The effect of recycled-tire steel fiber and engineered steel fiber on rebar corrosion and shear behavior of corroded RC beam

The implementation of steel-fiber reinforced concrete (SFRC) can improve the durability of reinforced concrete structures exposed to corrosive environments. More recently, the recycled-tire steel fibers (RTSF) impressively boosted mechanical performance and post-cracking strength of plain concrete. Unlike the engineered steel fiber (ESF), RTSF is capable of arresting both micro- and macro-cracks.
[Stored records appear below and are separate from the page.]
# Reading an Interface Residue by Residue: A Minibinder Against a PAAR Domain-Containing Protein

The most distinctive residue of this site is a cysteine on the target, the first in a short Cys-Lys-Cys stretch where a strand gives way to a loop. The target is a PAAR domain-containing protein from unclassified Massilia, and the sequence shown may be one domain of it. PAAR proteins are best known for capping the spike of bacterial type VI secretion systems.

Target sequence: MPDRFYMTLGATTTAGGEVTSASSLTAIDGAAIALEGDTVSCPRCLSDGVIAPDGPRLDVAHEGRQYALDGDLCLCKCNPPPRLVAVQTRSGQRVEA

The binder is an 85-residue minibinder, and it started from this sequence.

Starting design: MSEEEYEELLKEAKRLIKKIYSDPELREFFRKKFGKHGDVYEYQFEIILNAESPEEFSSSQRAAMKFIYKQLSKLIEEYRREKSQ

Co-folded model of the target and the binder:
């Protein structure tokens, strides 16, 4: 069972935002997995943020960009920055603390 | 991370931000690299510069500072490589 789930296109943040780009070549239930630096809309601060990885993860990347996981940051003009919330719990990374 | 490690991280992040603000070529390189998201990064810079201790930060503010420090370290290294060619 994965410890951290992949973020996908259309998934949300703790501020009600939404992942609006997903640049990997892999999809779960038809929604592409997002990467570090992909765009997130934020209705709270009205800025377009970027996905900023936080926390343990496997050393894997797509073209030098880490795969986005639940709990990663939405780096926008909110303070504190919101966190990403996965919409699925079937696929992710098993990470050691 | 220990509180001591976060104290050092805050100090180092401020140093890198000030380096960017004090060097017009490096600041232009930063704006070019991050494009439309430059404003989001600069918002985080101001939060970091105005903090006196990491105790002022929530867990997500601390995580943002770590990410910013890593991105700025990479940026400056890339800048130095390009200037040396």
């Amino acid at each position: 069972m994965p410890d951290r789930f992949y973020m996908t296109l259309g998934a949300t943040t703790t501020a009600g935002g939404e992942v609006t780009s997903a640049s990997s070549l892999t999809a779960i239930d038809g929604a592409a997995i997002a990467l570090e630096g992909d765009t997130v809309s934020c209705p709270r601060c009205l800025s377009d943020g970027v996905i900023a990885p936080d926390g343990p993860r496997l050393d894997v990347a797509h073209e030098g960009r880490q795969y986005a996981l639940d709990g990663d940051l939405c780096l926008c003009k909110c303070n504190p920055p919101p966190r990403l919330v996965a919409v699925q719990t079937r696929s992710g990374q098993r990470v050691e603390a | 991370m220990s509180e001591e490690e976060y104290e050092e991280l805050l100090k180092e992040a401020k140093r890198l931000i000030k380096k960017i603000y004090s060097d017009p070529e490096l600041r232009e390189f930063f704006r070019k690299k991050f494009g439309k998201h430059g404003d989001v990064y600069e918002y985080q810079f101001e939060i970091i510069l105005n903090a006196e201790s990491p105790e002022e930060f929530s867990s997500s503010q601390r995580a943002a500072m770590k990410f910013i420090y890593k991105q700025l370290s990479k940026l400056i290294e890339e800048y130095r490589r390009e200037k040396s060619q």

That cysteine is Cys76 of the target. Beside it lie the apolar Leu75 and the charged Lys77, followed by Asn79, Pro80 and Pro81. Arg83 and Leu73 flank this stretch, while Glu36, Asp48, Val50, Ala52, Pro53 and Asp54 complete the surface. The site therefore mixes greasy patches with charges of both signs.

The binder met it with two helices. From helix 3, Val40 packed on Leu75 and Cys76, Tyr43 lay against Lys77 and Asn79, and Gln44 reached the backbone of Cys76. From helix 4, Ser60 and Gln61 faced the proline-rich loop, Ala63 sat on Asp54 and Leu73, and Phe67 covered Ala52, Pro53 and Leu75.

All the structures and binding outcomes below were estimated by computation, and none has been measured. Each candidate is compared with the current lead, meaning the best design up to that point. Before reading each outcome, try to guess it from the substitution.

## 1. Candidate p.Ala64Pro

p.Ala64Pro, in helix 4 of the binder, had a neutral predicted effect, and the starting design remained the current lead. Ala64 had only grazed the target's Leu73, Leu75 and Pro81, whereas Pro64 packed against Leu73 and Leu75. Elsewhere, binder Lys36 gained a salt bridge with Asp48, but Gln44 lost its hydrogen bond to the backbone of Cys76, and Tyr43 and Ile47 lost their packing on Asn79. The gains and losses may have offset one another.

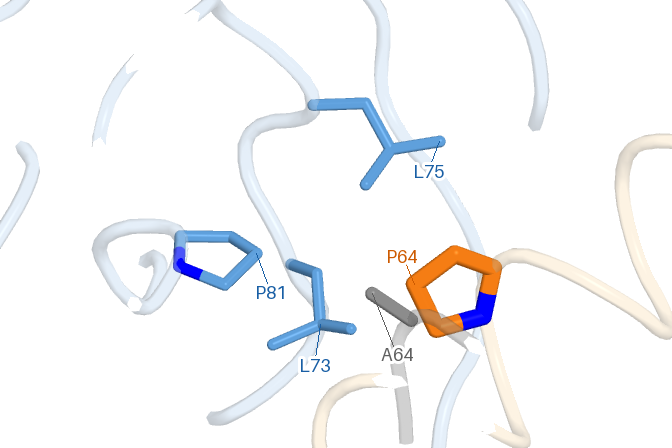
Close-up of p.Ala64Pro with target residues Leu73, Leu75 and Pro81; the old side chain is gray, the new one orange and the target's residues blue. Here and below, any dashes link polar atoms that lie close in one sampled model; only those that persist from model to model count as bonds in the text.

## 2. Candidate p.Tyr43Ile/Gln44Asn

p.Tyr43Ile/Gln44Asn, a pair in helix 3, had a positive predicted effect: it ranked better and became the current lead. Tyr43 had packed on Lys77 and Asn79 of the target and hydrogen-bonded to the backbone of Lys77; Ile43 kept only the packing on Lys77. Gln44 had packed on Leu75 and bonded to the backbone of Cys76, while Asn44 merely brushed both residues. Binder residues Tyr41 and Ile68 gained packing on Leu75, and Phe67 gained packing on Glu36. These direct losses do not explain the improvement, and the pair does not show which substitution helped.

Micro-crack arresting via RTSF incorporation can reduce chloride penetration in SFRC. In this study, first, the influence of low dosage of RTSF and/or ESF on mechanical properties of concrete is explored. Second, the effect of RTSF, ESF and their hybrid utilization on the corrosion development on embedded steel rebars is surveyed. Artificial corrosion procedure was implemented for inducing corrosion in rebars embedded in reinforced concrete (RC) beam. Finally, the flexural performance of corroded SFRC beam with different corrosion rates (0%, 2%, 5%, 7%, and 10%) were evaluated upon a three-point bending test setup. According to the results, the compressive strength of plain concrete improved 37% by 40 kg/m3 RTSF incorporation. Moreover, the tensile and post-cracking strengths of concrete enhanced significantly by hybrid utilization of RTSF and ESF. The residual strength of SFRC mix at both service and ultimate load was improved by the hybrid utilization of both RTSF and ESF by 25-120%. For uncorroded RC beams containing SFRC mix, the RTSF incorporation improved the shear capacity of the plain RC beam by 25%. Among different types of fibers, RTSF was more effective in decreasing the actual corrosion rate of rebars embedded in RC beams. Additionally, corrosion of embedded rebars up to 8% slightly reduced the rotation capacity of FRC beams.